原来是阴差阳错的姻缘故事,沈和靖叹了口气,“那仙居长公主她回到帝京之后有报复您、报复母亲吗?”
“不算报复吧,毕竟……毕竟你姑母后来虽然因为难产早亡,但确实嫁的比仙居长公主平顺,仙居长公主恨咱们府上,是在正常不过的。”沈江东的语气有些怅然。
“那还是报复了。那些流言,就是仙居长公主报复咱们府上的时候传出来的?”沈和靖试探道。
“是。”沈江东面无表情道。
沈和靖叹了口气,长久也来隐藏在心头的疑惑终于被解开。她抬头看了看温柔和煦的春阳,一种兴奋、轻快的感觉从心底向上升腾。沈和靖轻快地笑了笑,“爹爹,我知道了,这件事我以后再也不会提了。”
沈江东叹了口气,“嫁入宗室的,和宗室有瓜葛的,没有哪一个有好的下场。和靖,爹爹只希望你平平顺顺的。”
衡王的面孔忽然从沈和靖的面前一闪而过,沈和靖连忙甩甩头,心道自己这是怎么回事?口里笑问:“那我要是一辈子都不嫁人呢?”
“我就你这一个女儿,你一辈子不嫁人,难道我还养不起你?咱们家的家业难道还不够你挥霍一辈子?”
“瞧你说的,好像我就会挥霍祖业似的。”
沈和靖抑制不住心头的狂喜,定了的神,没话找话道:“您和母亲原来是父母之命媒妁之言,那怎么还……”那怎么还总是有人说闲话。

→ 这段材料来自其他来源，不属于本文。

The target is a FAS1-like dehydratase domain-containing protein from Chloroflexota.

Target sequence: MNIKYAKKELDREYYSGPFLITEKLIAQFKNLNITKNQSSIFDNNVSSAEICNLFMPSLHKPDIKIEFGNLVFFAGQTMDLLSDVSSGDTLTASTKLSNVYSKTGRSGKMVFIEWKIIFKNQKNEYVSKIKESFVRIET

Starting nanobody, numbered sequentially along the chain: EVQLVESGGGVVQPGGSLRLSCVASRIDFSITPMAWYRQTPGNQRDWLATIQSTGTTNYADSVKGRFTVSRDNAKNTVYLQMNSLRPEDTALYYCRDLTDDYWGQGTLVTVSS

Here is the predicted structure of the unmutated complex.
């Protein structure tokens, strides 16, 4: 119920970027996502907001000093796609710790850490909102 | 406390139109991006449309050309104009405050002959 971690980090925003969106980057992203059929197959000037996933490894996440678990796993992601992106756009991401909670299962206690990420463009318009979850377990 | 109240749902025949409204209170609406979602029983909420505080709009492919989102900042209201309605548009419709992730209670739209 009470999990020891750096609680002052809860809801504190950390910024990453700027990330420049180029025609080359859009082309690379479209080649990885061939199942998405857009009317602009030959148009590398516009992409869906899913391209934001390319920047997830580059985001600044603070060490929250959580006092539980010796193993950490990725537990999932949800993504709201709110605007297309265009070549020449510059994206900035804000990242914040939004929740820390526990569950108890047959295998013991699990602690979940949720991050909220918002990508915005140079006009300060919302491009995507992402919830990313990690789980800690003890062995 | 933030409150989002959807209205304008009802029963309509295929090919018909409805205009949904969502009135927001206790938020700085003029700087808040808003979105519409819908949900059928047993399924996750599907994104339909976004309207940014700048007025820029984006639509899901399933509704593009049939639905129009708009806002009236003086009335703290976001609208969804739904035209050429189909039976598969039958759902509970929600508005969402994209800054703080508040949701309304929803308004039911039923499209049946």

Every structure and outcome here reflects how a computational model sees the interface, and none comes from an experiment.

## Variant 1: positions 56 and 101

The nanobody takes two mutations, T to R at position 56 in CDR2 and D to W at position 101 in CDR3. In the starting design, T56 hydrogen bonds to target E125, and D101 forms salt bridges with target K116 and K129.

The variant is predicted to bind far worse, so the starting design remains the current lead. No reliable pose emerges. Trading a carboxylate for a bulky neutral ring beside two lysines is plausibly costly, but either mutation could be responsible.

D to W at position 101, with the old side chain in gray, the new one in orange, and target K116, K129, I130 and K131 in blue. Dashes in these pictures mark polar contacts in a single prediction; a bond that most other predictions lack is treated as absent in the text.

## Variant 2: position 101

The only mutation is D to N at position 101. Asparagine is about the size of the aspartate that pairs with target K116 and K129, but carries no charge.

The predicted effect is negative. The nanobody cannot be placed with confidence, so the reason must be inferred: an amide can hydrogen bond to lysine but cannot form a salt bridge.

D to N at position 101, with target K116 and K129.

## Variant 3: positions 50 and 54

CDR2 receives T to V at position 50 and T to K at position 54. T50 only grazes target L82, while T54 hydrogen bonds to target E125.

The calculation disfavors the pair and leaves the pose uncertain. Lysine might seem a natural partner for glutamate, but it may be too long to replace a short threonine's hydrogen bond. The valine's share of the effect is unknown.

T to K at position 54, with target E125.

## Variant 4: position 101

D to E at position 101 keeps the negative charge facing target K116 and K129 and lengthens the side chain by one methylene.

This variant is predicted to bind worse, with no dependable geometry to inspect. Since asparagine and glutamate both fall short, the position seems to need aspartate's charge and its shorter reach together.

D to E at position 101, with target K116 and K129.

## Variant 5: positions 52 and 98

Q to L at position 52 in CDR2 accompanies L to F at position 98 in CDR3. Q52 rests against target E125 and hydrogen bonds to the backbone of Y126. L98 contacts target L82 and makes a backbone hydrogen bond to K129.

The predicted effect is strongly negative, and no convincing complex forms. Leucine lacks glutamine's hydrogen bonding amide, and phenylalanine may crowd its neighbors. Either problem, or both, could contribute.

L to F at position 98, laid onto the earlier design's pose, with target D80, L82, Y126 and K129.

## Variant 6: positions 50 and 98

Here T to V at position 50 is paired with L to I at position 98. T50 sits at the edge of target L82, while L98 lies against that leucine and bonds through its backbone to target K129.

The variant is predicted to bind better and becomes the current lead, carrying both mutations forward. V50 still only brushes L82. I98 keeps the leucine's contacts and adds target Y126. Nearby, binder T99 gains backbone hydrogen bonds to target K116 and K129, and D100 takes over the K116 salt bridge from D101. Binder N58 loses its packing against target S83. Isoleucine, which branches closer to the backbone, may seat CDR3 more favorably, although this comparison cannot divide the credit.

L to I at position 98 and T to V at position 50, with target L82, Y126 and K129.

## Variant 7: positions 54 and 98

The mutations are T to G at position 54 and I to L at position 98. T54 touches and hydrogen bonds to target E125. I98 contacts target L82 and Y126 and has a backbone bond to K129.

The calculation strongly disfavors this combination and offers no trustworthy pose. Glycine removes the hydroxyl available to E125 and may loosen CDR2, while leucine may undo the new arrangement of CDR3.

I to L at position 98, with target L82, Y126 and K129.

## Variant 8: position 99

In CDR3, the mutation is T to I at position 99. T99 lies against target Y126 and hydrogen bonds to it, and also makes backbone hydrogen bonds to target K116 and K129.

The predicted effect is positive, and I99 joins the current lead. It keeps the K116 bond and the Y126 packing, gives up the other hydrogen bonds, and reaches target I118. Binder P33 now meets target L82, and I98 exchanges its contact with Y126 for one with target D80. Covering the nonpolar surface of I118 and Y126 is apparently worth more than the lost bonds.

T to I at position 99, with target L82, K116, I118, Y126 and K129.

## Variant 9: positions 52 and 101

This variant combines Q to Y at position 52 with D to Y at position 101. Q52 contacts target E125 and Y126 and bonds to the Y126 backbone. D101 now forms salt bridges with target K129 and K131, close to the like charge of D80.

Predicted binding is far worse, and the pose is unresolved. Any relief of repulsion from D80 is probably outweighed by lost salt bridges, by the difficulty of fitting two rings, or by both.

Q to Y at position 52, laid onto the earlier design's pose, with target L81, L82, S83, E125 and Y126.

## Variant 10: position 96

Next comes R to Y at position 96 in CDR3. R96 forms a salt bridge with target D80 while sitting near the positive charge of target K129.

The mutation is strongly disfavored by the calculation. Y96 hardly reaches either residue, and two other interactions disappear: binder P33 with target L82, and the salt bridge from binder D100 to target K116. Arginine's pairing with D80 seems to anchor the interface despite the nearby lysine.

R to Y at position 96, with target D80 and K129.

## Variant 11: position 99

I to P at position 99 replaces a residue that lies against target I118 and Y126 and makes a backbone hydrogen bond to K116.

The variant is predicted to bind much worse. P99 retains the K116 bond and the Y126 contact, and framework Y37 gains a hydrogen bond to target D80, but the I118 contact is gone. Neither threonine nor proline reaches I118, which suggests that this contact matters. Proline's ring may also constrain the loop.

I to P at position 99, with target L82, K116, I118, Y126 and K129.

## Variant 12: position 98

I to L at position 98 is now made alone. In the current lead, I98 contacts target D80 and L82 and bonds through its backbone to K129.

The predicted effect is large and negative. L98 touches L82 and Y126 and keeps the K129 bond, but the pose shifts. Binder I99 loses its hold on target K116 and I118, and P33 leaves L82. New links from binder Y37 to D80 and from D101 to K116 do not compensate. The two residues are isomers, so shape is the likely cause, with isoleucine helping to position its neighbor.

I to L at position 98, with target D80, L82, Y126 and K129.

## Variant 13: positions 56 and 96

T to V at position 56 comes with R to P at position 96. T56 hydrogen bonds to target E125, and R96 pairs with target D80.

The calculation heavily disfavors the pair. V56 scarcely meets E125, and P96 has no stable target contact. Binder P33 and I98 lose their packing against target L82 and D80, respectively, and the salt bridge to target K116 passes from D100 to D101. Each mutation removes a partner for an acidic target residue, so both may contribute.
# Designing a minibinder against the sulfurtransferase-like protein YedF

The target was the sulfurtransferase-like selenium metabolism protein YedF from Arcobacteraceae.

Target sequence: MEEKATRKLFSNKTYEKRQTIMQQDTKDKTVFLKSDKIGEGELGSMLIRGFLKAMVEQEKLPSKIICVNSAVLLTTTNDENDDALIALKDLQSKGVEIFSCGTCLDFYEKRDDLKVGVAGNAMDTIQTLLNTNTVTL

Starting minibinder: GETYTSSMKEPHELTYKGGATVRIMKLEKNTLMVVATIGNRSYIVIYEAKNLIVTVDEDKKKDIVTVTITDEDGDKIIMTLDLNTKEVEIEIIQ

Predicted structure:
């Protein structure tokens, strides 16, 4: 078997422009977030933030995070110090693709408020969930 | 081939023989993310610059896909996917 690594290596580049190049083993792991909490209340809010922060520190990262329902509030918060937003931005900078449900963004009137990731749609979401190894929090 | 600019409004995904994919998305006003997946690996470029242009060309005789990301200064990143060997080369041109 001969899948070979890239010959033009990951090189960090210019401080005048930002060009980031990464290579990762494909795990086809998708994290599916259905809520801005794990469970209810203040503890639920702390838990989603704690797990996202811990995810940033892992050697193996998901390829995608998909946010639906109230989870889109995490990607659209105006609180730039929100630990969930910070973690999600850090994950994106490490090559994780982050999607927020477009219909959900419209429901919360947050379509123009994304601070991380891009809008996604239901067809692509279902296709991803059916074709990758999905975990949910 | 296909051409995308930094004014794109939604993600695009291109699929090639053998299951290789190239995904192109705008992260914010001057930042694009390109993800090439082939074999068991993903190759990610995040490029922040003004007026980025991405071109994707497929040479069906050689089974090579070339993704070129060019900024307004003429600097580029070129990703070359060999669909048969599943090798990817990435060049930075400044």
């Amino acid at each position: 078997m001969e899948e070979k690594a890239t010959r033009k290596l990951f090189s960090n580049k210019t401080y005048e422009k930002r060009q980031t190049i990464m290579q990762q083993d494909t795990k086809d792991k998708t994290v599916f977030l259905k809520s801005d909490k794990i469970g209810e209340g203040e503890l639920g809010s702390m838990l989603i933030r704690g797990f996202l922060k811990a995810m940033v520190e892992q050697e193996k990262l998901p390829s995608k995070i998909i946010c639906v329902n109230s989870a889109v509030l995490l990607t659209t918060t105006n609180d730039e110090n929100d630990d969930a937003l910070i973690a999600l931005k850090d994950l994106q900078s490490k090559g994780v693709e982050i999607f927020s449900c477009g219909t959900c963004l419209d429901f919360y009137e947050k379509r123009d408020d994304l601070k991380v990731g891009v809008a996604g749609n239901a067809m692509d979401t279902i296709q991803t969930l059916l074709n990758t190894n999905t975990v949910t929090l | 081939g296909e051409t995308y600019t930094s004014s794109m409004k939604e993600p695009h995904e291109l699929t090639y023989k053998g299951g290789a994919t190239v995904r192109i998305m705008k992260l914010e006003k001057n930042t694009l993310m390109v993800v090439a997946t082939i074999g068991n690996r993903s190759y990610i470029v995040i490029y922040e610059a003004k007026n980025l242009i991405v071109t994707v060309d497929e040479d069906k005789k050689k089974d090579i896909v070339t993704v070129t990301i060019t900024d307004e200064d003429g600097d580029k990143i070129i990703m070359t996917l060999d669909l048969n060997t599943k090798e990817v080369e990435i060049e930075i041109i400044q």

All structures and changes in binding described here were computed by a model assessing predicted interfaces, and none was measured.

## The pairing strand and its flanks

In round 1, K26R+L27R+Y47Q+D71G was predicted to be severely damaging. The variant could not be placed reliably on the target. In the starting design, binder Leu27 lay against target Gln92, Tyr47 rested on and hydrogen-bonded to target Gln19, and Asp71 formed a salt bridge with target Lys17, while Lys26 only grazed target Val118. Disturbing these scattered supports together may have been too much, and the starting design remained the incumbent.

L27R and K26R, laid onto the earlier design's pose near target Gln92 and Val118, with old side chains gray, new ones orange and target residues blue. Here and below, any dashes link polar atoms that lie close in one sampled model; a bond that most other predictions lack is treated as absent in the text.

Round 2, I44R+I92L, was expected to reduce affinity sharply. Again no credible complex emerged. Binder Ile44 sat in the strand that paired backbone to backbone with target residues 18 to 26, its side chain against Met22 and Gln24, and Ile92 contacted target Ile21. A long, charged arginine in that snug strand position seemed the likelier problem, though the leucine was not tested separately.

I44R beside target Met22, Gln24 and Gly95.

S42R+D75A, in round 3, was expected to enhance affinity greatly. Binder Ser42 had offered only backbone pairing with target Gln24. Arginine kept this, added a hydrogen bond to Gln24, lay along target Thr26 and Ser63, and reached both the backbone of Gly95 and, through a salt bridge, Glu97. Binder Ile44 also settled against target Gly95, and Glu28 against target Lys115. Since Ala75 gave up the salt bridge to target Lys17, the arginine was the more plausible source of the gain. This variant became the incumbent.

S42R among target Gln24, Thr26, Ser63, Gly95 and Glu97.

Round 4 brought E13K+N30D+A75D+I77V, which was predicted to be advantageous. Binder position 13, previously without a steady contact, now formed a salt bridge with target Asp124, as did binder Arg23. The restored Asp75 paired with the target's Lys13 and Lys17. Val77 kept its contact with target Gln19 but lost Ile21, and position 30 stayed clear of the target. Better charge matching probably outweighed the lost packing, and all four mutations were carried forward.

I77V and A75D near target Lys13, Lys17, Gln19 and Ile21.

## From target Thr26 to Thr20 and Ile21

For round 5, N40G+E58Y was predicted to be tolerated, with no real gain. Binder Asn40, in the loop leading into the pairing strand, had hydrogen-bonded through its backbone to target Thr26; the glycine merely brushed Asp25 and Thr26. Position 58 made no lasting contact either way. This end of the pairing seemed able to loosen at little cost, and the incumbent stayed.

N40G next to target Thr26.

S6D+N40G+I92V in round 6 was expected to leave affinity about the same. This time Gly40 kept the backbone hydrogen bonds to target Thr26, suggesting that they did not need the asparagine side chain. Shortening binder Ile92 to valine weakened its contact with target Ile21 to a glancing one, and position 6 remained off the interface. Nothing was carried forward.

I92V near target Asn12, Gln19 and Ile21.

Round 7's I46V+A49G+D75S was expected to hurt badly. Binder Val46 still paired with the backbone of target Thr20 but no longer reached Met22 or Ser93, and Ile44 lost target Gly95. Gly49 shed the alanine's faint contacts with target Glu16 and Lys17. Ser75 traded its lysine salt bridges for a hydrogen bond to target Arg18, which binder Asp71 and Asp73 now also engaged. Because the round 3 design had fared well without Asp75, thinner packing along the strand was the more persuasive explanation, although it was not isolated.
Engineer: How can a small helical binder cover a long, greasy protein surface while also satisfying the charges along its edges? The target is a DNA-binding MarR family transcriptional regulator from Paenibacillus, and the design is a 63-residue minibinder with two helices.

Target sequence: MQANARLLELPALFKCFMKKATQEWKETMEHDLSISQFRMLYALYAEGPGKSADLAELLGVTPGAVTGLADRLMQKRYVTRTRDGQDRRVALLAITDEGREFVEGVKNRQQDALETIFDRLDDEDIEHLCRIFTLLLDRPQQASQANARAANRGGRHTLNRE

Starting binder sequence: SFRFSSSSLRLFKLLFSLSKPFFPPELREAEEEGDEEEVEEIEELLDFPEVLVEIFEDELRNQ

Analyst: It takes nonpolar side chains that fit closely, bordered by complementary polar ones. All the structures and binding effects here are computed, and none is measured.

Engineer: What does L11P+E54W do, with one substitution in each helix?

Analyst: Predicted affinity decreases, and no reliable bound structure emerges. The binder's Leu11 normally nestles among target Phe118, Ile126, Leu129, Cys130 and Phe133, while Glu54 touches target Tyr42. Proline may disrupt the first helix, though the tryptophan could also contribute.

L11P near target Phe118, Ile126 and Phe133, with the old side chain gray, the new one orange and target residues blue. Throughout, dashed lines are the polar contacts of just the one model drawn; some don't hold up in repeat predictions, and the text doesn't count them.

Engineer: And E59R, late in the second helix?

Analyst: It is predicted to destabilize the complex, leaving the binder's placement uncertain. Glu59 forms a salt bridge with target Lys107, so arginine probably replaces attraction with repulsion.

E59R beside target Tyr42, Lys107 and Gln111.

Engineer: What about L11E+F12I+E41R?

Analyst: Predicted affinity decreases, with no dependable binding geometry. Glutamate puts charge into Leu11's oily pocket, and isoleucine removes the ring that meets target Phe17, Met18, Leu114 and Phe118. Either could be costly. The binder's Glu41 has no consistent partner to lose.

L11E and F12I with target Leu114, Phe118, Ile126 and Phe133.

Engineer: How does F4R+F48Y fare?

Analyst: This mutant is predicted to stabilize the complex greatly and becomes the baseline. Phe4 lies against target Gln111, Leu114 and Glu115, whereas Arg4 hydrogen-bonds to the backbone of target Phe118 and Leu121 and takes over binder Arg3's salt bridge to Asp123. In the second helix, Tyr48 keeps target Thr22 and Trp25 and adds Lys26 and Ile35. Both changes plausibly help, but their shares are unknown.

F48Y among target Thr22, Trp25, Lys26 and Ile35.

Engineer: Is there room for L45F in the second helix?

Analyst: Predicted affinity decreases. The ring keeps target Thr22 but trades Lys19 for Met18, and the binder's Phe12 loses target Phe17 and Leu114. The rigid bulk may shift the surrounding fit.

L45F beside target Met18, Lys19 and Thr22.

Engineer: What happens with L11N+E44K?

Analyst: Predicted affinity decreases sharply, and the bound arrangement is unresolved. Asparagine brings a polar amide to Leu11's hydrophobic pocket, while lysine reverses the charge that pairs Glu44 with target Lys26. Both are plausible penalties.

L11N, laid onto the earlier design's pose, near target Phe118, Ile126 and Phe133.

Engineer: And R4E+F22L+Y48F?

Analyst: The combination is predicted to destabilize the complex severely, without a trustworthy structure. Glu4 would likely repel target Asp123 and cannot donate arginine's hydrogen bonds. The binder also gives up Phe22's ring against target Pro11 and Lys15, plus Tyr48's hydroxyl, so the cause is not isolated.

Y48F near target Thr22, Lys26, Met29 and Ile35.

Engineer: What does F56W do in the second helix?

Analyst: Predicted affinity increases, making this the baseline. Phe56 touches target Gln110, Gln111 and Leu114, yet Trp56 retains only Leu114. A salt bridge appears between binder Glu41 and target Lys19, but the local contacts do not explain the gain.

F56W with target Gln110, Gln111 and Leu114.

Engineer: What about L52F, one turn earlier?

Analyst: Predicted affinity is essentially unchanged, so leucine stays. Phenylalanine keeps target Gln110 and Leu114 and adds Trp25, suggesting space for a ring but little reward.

“你母亲的家世在帝京的贵胄女眷里有些特殊,”沈江东解释道,“你外祖原本是云台派的剑道高手门下,后来因为门户之争下山出仕,在刑部缉捕司做事,才干优长,有第一名捕之称。有一次你爷爷遇刺,被你外祖父所救,两家因是结缘,定了儿女亲家。”
沈江东顿了顿,又说:“但是对于这桩婚事,你外祖心里一直存有疑虑,觉得两家门户差异太大,齐大非偶。所以两家定亲的事知之者甚少,为的是将来若生变故,两家能有个退路。”
沈和靖问:“那母亲怎么会入仕?”
“你母亲从小就跟随你外祖做事,机敏有决断,后来破格捐了一个小官,你外祖过身后,到我们婚前,你母亲一度做到缉捕前清吏司主事,”沈江东道,“后来我们要成亲,你母亲就离开了刑科。我们成亲之后,先皇后又邀你母亲出任府军卫的指挥使。你也知道你母亲不是贪恋权欲的人,先皇后下世以后她就退出京卫了。我跟你母亲的事,其实就是这样,不像外界传言有那么多花头。”
沈江东说完忽然沉默了起来,不知道是不是想起了他早早故去的妾室。沈和靖低声问可一句:“爹爹,哪位姨娘……叫什么名字?”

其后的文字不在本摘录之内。